The Company will pay the cost of this proxy solicitation. The Company will reimburse brokerage firms and other custodians, nominees and fiduciaries for reasonable expenses incurred by them in sending proxy materials to the beneficial owners of the Company common stock. In addition to soliciting proxies by mail, directors, officers and regular employees of the Company may solicit proxies personally or by telephone without receiving additional compensation. The Company will pay Alliance Advisors, LLC, a proxy solicitation firm, a fee of $9,000 plus expenses to assist the Company in soliciting proxies.

 

The Company’s Annual Report to Stockholders has been made available to persons who were stockholders as of the close of business on March 25, 2024. Any stockholder who has not received a copy of the Annual Report may obtain a copy by writing to the Corporate Secretary of the Company.
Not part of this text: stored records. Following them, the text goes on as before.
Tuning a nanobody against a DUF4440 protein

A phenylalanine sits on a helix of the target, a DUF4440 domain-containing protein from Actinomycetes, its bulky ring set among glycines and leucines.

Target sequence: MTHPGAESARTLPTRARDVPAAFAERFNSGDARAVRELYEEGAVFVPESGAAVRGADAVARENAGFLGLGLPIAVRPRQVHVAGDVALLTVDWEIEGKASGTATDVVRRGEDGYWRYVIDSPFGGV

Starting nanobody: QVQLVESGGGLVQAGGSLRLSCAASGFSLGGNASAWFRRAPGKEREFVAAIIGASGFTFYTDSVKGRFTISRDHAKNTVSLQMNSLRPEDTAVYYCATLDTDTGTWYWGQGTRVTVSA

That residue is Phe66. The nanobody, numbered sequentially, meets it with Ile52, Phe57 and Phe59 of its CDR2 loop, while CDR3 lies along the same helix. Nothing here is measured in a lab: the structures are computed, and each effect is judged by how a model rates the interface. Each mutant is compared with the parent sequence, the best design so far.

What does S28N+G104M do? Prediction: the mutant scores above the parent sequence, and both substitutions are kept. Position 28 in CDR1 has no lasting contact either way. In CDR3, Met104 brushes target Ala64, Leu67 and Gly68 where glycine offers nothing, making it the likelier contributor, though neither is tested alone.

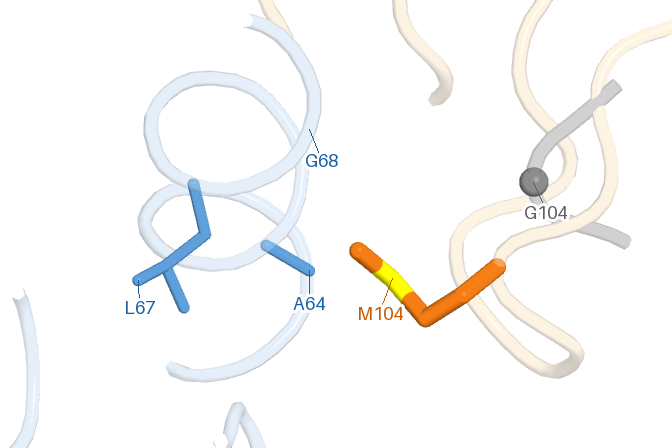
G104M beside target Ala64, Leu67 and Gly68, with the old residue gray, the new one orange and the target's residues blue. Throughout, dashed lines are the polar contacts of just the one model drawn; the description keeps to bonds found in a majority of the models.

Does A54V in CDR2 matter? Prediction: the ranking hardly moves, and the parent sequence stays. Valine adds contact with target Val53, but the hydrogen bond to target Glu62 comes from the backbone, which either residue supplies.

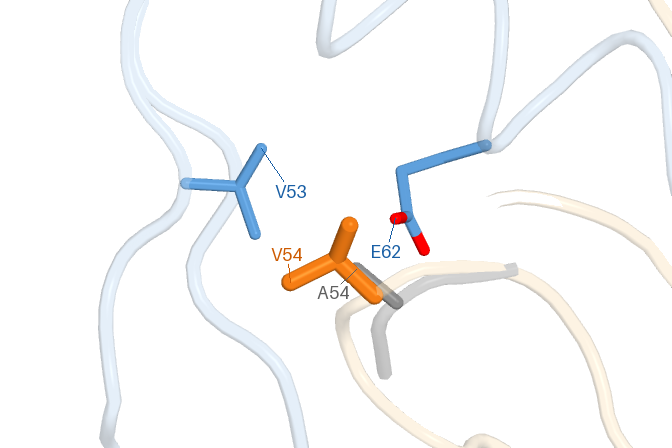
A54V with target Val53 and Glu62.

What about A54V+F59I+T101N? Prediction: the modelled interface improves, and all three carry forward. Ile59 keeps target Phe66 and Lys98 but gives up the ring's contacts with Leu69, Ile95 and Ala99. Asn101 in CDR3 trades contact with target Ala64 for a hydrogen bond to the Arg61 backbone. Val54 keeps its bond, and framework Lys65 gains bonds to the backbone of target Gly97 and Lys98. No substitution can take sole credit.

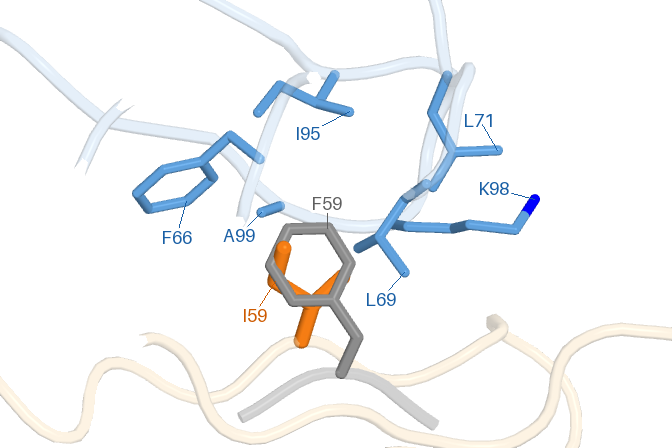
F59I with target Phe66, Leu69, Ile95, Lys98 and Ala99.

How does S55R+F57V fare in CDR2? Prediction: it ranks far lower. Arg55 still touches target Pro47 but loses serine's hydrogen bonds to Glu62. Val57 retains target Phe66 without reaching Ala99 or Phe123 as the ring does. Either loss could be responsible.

The Annual Report is not to be treated as part of the proxy solicitation material or as having been incorporated in this proxy statement by reference.

 

Important Notice Regarding the Availability of Proxy Materials for the Stockholders Meeting to Be Held on May 21, 2024

 

The proxy statement and Annual Report to Stockholders are available on the Company’s website (www.oceanfirst.com).

 

A copy of the Company’s Annual Report on Form 10-K for the year ended December 31, 2023, as filed with the Securities and Exchange Commission may be accessed through the Company’s website (www.oceanfirst.com). A copy of the Form 10-K (without exhibits) will be furnished without charge to persons who were stockholders as of the close of business on March 25, 2024 upon written request to Alfred Goon, Corporate Strategy and Development, OceanFirst Financial Corp., 110 West Front Street, Red Bank, New Jersey 07701.

 

If you and others who share your address own your shares in street name, your broker or other holder of record may be sending only one annual report and proxy statement to your address. This practice, known as “householding,” is designed to reduce the printing and postage costs. However, if a stockholder residing at such an address wishes to receive a separate annual report or proxy statement in the future, he or she should contact the broker or other holder of record. If you own your shares in street name and are receiving multiple copies of the Annual Report and proxy statement, you can request householding by contacting your broker or other holder of record.

 

By Order of the Board of Directors

 

Steven J. Tsimbinos
Corporate Secretary
Red Bank, New Jersey
April 11, 2024

 

You are cordially invited to attend the Annual Meeting of Stockholders virtually. Whether or not you plan to attend the Annual Meeting, you are requested to sign, date, and promptly return the accompanying proxy card in the enclosed postage-paid envelope, or vote your shares electronically or by phone by following the voting instructions printed on the proxy card. If you plan on attending the virtual meeting, or have any questions, please contact Alfred Goon, Corporate Strategy and Development, OceanFirst Financial Corp., 110 West Front Street, Red Bank, New Jersey 07701.